Work item => Go through the entries below, tally each line with the string "among", and give the final number by itself.

Records supplied =>
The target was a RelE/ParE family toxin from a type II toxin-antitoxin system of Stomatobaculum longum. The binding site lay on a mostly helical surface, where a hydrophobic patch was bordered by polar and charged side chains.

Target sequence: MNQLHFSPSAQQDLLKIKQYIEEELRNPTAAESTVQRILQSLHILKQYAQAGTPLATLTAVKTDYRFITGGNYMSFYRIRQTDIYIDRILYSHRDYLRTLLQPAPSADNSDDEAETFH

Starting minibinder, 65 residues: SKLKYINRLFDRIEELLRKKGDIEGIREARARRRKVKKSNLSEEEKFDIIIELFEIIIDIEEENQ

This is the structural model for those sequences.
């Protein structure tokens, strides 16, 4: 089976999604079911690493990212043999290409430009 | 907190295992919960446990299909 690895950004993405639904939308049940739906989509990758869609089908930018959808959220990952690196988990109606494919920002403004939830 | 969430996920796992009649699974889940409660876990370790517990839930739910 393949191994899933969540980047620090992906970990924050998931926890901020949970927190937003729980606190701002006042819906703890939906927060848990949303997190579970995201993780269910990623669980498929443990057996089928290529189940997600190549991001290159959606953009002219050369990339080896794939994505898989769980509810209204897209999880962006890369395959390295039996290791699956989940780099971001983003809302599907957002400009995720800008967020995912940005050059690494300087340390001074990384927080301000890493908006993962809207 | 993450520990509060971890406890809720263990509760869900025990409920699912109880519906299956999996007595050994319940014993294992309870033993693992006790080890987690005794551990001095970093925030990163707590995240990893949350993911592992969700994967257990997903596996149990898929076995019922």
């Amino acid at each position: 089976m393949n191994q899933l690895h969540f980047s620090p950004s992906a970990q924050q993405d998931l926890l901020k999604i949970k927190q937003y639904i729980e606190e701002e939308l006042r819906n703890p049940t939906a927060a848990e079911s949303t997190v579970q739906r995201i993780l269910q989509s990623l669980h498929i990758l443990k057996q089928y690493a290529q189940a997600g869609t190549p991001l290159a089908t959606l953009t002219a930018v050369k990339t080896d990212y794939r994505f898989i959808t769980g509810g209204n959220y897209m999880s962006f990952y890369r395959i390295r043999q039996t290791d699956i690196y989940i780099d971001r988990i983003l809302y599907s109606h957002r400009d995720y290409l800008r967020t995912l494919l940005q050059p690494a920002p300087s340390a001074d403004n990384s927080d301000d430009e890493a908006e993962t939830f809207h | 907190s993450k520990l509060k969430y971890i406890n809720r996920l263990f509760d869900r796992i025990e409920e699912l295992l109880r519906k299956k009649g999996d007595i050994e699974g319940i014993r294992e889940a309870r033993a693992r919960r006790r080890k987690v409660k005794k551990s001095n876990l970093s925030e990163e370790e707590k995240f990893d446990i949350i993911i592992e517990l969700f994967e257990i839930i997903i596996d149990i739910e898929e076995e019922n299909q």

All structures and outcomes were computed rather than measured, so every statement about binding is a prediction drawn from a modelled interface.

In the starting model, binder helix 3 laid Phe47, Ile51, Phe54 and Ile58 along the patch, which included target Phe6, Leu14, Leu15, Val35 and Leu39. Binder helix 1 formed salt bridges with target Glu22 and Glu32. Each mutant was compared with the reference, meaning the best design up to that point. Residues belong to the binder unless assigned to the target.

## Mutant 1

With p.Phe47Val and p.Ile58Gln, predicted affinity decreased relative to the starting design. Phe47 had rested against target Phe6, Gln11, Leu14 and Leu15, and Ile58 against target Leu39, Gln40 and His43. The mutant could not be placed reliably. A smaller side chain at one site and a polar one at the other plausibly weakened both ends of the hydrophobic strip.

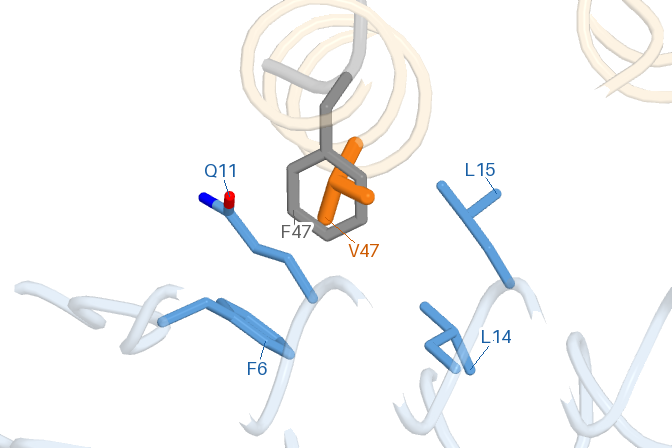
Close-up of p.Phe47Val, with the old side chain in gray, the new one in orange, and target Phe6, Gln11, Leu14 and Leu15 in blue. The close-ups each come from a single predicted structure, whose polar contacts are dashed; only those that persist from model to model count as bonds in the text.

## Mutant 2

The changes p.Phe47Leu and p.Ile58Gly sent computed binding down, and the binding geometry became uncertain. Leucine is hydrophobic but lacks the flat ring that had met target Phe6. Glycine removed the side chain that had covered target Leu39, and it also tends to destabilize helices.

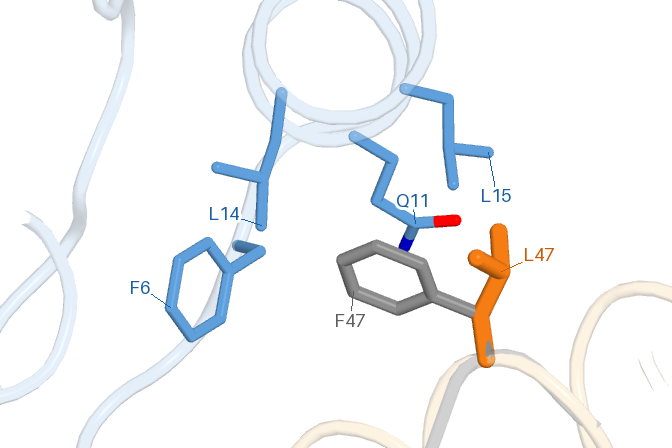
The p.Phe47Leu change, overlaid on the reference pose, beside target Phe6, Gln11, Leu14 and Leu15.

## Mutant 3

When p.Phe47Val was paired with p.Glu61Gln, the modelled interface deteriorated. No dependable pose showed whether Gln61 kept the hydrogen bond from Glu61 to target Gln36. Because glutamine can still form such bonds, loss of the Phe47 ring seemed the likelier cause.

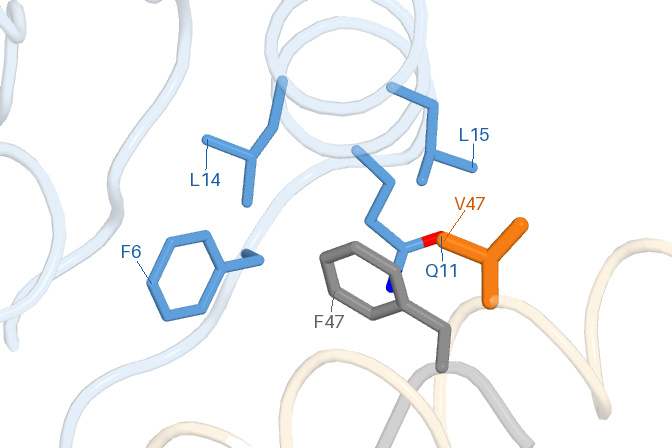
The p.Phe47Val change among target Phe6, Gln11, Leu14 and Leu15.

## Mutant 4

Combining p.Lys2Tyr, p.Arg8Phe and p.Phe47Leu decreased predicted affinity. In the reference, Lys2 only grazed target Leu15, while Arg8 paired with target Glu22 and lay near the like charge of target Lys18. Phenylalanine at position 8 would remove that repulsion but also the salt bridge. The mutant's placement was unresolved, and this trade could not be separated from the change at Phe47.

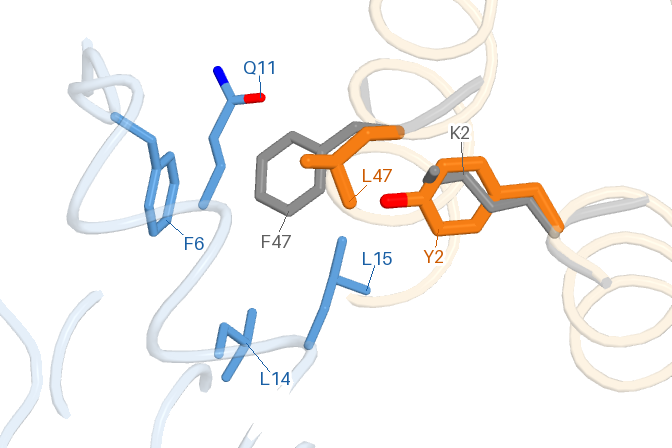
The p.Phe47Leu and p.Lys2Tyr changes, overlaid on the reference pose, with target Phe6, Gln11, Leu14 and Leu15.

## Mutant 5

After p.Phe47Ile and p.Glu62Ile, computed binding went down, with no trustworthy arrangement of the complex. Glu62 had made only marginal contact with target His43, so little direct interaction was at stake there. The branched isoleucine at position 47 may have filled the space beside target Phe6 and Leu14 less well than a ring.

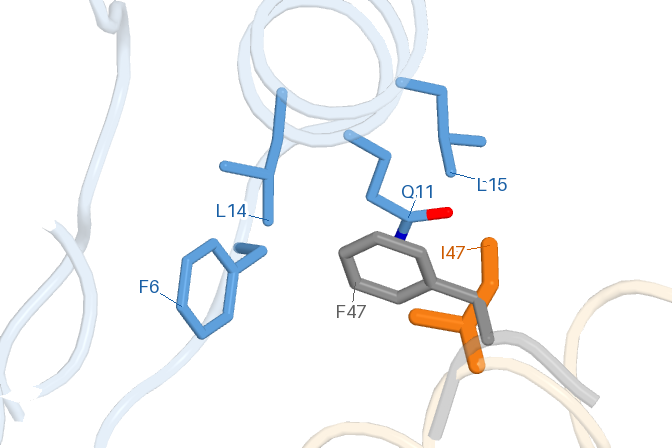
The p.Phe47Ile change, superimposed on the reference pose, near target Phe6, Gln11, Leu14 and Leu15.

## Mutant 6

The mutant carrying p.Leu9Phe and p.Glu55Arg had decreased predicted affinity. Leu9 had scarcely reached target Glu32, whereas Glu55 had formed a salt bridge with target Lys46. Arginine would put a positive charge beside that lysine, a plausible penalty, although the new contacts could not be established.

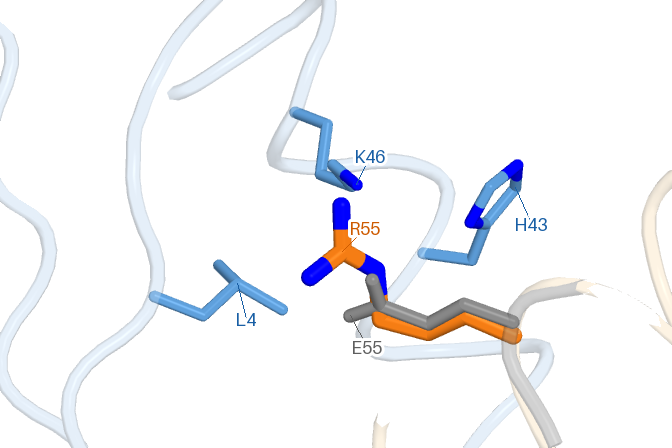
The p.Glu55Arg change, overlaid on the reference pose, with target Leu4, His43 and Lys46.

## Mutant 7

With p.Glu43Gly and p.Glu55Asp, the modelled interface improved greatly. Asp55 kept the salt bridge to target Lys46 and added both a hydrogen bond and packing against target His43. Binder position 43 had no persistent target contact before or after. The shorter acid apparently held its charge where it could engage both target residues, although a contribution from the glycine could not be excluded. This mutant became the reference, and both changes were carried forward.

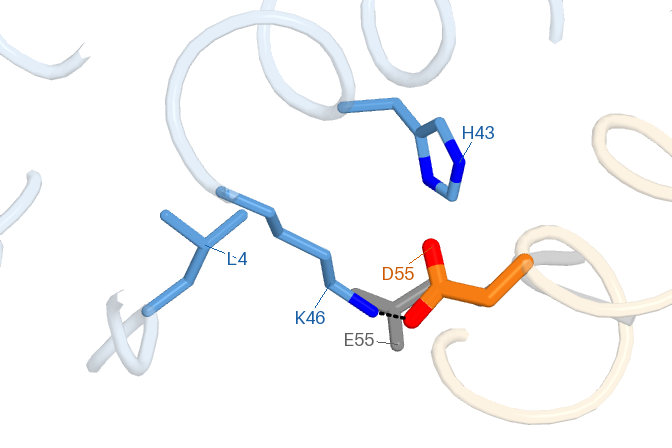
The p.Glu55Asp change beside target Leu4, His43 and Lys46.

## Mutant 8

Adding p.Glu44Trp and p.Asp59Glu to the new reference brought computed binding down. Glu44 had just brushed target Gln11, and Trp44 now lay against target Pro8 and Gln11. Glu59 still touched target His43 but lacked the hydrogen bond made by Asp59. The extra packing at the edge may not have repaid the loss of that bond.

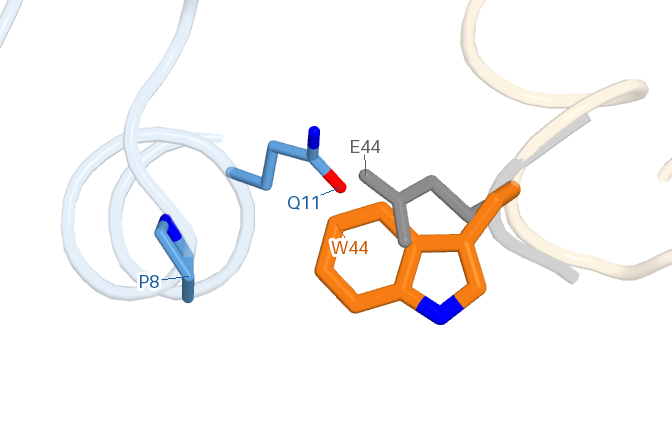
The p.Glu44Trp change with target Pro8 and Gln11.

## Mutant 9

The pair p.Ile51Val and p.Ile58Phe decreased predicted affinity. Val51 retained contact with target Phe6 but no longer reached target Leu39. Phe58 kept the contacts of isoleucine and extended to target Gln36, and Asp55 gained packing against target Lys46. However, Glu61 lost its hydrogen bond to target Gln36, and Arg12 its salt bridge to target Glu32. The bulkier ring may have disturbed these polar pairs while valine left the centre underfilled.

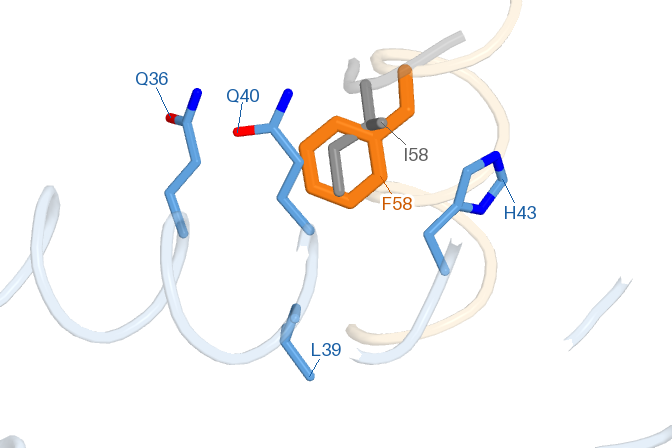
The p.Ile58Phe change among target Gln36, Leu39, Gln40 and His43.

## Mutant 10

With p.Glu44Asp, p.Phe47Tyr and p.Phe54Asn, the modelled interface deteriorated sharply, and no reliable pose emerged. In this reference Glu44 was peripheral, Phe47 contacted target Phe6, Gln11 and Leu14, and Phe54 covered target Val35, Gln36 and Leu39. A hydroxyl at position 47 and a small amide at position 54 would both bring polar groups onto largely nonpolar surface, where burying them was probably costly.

Reply to the exercise => 2